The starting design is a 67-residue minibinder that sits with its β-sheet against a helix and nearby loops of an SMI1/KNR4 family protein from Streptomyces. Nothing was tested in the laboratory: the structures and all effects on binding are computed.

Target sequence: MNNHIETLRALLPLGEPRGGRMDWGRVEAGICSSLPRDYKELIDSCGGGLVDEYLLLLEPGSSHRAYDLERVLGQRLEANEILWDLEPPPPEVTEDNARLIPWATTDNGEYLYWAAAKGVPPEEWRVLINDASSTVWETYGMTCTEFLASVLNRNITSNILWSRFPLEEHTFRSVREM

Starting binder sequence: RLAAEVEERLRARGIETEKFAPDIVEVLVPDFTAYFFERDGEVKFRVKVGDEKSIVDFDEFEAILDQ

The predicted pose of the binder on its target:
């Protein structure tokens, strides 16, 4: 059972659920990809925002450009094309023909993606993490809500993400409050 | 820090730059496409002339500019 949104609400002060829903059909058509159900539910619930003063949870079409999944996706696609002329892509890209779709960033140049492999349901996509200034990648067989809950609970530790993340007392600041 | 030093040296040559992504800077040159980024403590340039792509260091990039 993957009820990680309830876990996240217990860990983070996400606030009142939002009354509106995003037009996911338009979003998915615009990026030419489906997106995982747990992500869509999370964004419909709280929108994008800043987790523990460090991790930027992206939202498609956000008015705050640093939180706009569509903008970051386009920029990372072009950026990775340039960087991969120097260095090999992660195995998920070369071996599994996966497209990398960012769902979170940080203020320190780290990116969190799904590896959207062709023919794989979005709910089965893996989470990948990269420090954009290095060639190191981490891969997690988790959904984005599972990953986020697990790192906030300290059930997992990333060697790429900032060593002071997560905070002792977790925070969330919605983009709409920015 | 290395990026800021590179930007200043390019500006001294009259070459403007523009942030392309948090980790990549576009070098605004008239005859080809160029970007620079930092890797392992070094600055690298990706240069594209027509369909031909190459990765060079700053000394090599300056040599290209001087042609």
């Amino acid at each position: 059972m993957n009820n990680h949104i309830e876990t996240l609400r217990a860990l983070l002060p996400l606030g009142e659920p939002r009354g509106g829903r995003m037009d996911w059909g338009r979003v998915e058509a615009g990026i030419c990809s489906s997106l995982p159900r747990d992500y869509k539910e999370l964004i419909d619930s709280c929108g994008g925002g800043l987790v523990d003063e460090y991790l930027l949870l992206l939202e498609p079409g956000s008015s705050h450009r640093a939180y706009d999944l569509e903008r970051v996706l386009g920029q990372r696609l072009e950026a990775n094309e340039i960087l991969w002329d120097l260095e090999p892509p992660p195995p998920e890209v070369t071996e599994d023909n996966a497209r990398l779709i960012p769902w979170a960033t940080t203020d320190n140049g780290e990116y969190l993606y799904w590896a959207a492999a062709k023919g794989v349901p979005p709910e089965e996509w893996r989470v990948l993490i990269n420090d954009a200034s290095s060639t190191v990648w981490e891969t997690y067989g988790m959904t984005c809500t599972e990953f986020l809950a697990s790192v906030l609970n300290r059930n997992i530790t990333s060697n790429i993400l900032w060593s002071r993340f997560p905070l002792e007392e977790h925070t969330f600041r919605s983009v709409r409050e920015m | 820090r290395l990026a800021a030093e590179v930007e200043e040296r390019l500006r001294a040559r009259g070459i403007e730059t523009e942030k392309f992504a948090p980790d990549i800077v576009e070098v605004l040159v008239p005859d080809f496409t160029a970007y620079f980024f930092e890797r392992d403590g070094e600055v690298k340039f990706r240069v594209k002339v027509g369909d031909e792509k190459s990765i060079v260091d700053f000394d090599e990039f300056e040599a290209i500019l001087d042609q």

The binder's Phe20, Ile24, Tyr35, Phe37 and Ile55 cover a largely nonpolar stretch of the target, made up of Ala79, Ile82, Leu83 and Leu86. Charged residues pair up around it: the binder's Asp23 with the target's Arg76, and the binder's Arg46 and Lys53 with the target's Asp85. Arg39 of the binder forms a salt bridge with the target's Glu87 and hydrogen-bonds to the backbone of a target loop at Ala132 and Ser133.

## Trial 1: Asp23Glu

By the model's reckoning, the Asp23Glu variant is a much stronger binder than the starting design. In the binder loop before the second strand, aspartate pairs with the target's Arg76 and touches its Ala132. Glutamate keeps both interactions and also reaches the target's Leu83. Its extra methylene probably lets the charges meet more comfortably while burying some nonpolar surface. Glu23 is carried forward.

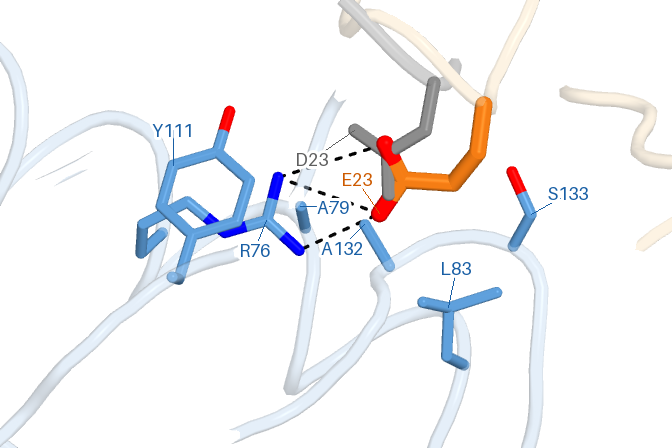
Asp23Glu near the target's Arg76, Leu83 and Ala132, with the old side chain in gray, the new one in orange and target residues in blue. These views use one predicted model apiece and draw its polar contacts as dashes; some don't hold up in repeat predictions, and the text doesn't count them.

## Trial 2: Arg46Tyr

━━━━━━━━

-- Exercise --
Type out the data above once more, exactly, with no images included.

-- Answer to this problem --
The starting design is a 67-residue minibinder that sits with its β-sheet against a helix and nearby loops of an SMI1/KNR4 family protein from Streptomyces. Nothing was tested in the laboratory: the structures and all effects on binding are computed.

Target sequence: MNNHIETLRALLPLGEPRGGRMDWGRVEAGICSSLPRDYKELIDSCGGGLVDEYLLLLEPGSSHRAYDLERVLGQRLEANEILWDLEPPPPEVTEDNARLIPWATTDNGEYLYWAAAKGVPPEEWRVLINDASSTVWETYGMTCTEFLASVLNRNITSNILWSRFPLEEHTFRSVREM

Starting binder sequence: RLAAEVEERLRARGIETEKFAPDIVEVLVPDFTAYFFERDGEVKFRVKVGDEKSIVDFDEFEAILDQ

The predicted pose of the binder on its target:
């Protein structure tokens, strides 16, 4: 059972659920990809925002450009094309023909993606993490809500993400409050 | 820090730059496409002339500019 949104609400002060829903059909058509159900539910619930003063949870079409999944996706696609002329892509890209779709960033140049492999349901996509200034990648067989809950609970530790993340007392600041 | 030093040296040559992504800077040159980024403590340039792509260091990039 993957009820990680309830876990996240217990860990983070996400606030009142939002009354509106995003037009996911338009979003998915615009990026030419489906997106995982747990992500869509999370964004419909709280929108994008800043987790523990460090991790930027992206939202498609956000008015705050640093939180706009569509903008970051386009920029990372072009950026990775340039960087991969120097260095090999992660195995998920070369071996599994996966497209990398960012769902979170940080203020320190780290990116969190799904590896959207062709023919794989979005709910089965893996989470990948990269420090954009290095060639190191981490891969997690988790959904984005599972990953986020697990790192906030300290059930997992990333060697790429900032060593002071997560905070002792977790925070969330919605983009709409920015 | 290395990026800021590179930007200043390019500006001294009259070459403007523009942030392309948090980790990549576009070098605004008239005859080809160029970007620079930092890797392992070094600055690298990706240069594209027509369909031909190459990765060079700053000394090599300056040599290209001087042609």
């Amino acid at each position: 059972m993957n009820n990680h949104i309830e876990t996240l609400r217990a860990l983070l002060p996400l606030g009142e659920p939002r009354g509106g829903r995003m037009d996911w059909g338009r979003v998915e058509a615009g990026i030419c990809s489906s997106l995982p159900r747990d992500y869509k539910e999370l964004i419909d619930s709280c929108g994008g925002g800043l987790v523990d003063e460090y991790l930027l949870l992206l939202e498609p079409g956000s008015s705050h450009r640093a939180y706009d999944l569509e903008r970051v996706l386009g920029q990372r696609l072009e950026a990775n094309e340039i960087l991969w002329d120097l260095e090999p892509p992660p195995p998920e890209v070369t071996e599994d023909n996966a497209r990398l779709i960012p769902w979170a960033t940080t203020d320190n140049g780290e990116y969190l993606y799904w590896a959207a492999a062709k023919g794989v349901p979005p709910e089965e996509w893996r989470v990948l993490i990269n420090d954009a200034s290095s060639t190191v990648w981490e891969t997690y067989g988790m959904t984005c809500t599972e990953f986020l809950a697990s790192v906030l609970n300290r059930n997992i530790t990333s060697n790429i993400l900032w060593s002071r993340f997560p905070l002792e007392e977790h925070t969330f600041r919605s983009v709409r409050e920015m | 820090r290395l990026a800021a030093e590179v930007e200043e040296r390019l500006r001294a040559r009259g070459i403007e730059t523009e942030k392309f992504a948090p980790d990549i800077v576009e070098v605004l040159v008239p005859d080809f496409t160029a970007y620079f980024f930092e890797r392992d403590g070094e600055v690298k340039f990706r240069v594209k002339v027509g369909d031909e792509k190459s990765i060079v260091d700053f000394d090599e990039f300056e040599a290209i500019l001087d042609q």

The binder's Phe20, Ile24, Tyr35, Phe37 and Ile55 cover a largely nonpolar stretch of the target, made up of Ala79, Ile82, Leu83 and Leu86. Charged residues pair up around it: the binder's Asp23 with the target's Arg76, and the binder's Arg46 and Lys53 with the target's Asp85. Arg39 of the binder forms a salt bridge with the target's Glu87 and hydrogen-bonds to the backbone of a target loop at Ala132 and Ser133.

## Trial 1: Asp23Glu

By the model's reckoning, the Asp23Glu variant is a much stronger binder than the starting design. In the binder loop before the second strand, aspartate pairs with the target's Arg76 and touches its Ala132. Glutamate keeps both interactions and also reaches the target's Leu83. Its extra methylene probably lets the charges meet more comfortably while burying some nonpolar surface. Glu23 is carried forward.

Asp23Glu near the target's Arg76, Leu83 and Ala132, with the old side chain in gray, the new one in orange and target residues in blue. These views use one predicted model apiece and draw its polar contacts as dashes; some don't hold up in repeat predictions, and the text doesn't count them.

## Trial 2: Arg46Tyr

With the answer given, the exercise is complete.